◆ **YOUR OBJECTIVE**:
Collect all lines from the records below that include the word "backbone".

◆ **PROVIDED DATA**:
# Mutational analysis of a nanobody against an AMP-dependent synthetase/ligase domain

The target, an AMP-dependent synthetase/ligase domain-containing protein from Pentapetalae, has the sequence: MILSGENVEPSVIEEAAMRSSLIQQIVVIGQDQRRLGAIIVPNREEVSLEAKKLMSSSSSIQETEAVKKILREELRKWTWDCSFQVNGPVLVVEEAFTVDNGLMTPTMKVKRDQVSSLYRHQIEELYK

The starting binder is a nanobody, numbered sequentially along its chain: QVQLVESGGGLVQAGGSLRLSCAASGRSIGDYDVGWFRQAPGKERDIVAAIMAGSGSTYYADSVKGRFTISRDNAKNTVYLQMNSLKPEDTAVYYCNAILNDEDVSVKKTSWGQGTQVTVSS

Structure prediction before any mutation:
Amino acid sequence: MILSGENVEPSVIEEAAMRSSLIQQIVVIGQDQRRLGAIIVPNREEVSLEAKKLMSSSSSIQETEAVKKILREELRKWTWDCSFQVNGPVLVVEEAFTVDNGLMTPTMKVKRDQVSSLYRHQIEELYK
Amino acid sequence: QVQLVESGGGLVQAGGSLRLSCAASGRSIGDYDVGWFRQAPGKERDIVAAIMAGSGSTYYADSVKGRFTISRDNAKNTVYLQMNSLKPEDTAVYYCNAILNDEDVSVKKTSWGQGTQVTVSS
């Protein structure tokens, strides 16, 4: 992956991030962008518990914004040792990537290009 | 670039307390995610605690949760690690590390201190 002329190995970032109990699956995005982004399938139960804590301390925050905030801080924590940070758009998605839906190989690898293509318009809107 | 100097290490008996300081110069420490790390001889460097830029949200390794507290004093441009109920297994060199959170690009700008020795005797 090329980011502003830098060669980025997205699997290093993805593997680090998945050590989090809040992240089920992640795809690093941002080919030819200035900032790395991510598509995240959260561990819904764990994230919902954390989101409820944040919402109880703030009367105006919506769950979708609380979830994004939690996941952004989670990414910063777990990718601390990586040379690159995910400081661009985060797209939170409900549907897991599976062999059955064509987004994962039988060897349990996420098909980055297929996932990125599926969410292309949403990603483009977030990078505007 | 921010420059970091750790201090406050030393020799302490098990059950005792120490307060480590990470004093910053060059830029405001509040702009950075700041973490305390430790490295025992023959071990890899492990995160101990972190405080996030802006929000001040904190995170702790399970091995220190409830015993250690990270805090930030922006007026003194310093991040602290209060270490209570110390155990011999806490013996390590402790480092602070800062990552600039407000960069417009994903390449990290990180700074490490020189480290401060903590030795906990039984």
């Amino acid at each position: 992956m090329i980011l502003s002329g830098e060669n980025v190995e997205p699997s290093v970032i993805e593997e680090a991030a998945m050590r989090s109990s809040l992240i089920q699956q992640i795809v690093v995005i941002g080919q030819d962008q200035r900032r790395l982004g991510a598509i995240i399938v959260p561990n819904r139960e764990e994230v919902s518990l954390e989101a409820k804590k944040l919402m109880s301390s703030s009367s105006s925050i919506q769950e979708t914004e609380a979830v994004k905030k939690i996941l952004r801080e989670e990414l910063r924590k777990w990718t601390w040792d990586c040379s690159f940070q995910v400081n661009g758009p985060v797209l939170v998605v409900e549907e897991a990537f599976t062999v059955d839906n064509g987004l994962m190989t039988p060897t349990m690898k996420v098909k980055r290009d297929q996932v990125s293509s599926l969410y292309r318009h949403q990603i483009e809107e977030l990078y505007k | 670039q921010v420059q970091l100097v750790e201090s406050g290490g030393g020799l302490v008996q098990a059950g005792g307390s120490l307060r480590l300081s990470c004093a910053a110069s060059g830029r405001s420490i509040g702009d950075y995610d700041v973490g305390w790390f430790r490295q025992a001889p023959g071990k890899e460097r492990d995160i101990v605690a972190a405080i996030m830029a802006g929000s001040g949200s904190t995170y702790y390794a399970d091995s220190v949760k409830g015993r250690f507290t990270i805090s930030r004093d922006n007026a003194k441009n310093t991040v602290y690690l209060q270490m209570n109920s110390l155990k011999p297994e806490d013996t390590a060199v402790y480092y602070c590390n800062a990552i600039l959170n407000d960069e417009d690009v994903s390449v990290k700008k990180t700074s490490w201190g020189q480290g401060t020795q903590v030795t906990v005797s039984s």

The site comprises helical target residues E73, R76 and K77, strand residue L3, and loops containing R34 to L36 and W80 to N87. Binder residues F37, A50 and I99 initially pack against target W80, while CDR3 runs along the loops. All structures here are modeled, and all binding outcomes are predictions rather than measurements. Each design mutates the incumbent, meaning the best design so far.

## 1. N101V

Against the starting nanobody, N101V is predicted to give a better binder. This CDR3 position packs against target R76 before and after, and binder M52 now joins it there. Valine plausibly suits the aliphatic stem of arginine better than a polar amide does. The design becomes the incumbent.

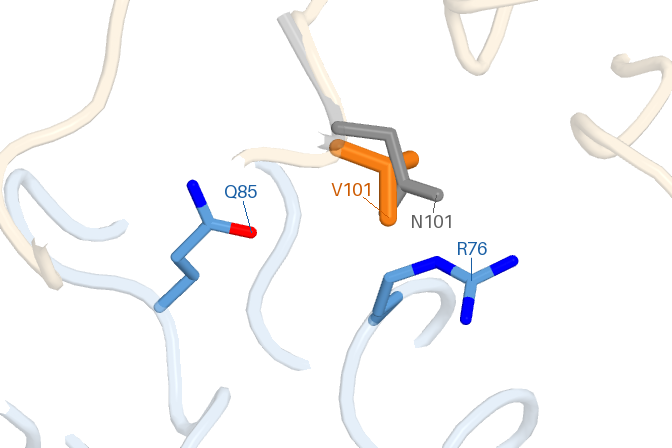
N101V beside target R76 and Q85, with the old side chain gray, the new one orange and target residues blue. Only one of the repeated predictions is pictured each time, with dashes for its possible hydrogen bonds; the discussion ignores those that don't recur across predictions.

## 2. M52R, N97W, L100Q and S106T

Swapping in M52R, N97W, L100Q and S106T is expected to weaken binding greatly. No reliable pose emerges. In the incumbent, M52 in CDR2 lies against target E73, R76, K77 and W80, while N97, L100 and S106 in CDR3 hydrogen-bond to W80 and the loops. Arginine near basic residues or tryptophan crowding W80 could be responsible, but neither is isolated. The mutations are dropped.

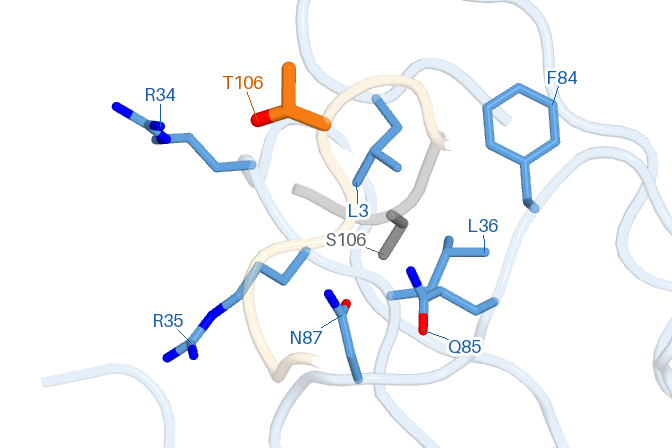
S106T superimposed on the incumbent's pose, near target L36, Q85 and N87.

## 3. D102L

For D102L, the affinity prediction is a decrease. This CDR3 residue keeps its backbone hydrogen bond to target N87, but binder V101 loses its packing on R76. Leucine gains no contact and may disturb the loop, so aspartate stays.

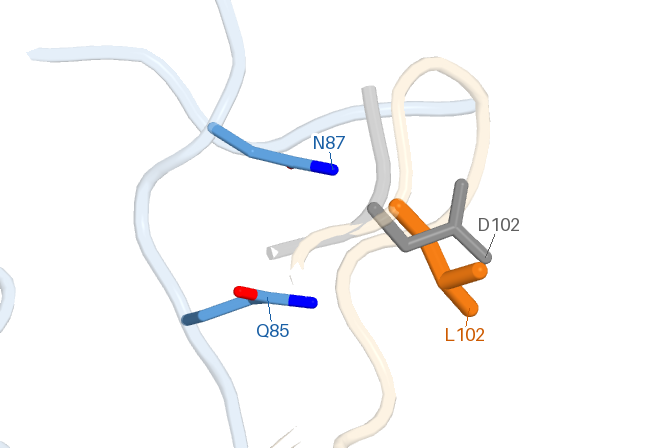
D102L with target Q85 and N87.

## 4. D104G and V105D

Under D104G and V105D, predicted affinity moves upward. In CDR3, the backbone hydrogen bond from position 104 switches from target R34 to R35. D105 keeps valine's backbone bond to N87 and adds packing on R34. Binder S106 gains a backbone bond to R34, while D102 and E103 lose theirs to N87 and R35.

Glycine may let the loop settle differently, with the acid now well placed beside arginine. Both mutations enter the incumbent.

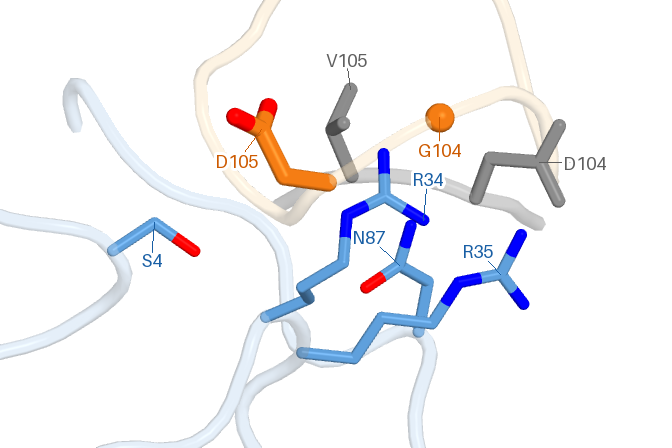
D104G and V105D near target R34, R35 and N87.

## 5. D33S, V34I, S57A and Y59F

◆ **SOLUTION TO THIS PROBLEM**:
For D102L, the affinity prediction is a decrease. This CDR3 residue keeps its backbone hydrogen bond to target N87, but binder V101 loses its packing on R76. Leucine gains no contact and may disturb the loop, so aspartate stays.
Under D104G and V105D, predicted affinity moves upward. In CDR3, the backbone hydrogen bond from position 104 switches from target R34 to R35. D105 keeps valine's backbone bond to N87 and adds packing on R34. Binder S106 gains a backbone bond to R34, while D102 and E103 lose theirs to N87 and R35.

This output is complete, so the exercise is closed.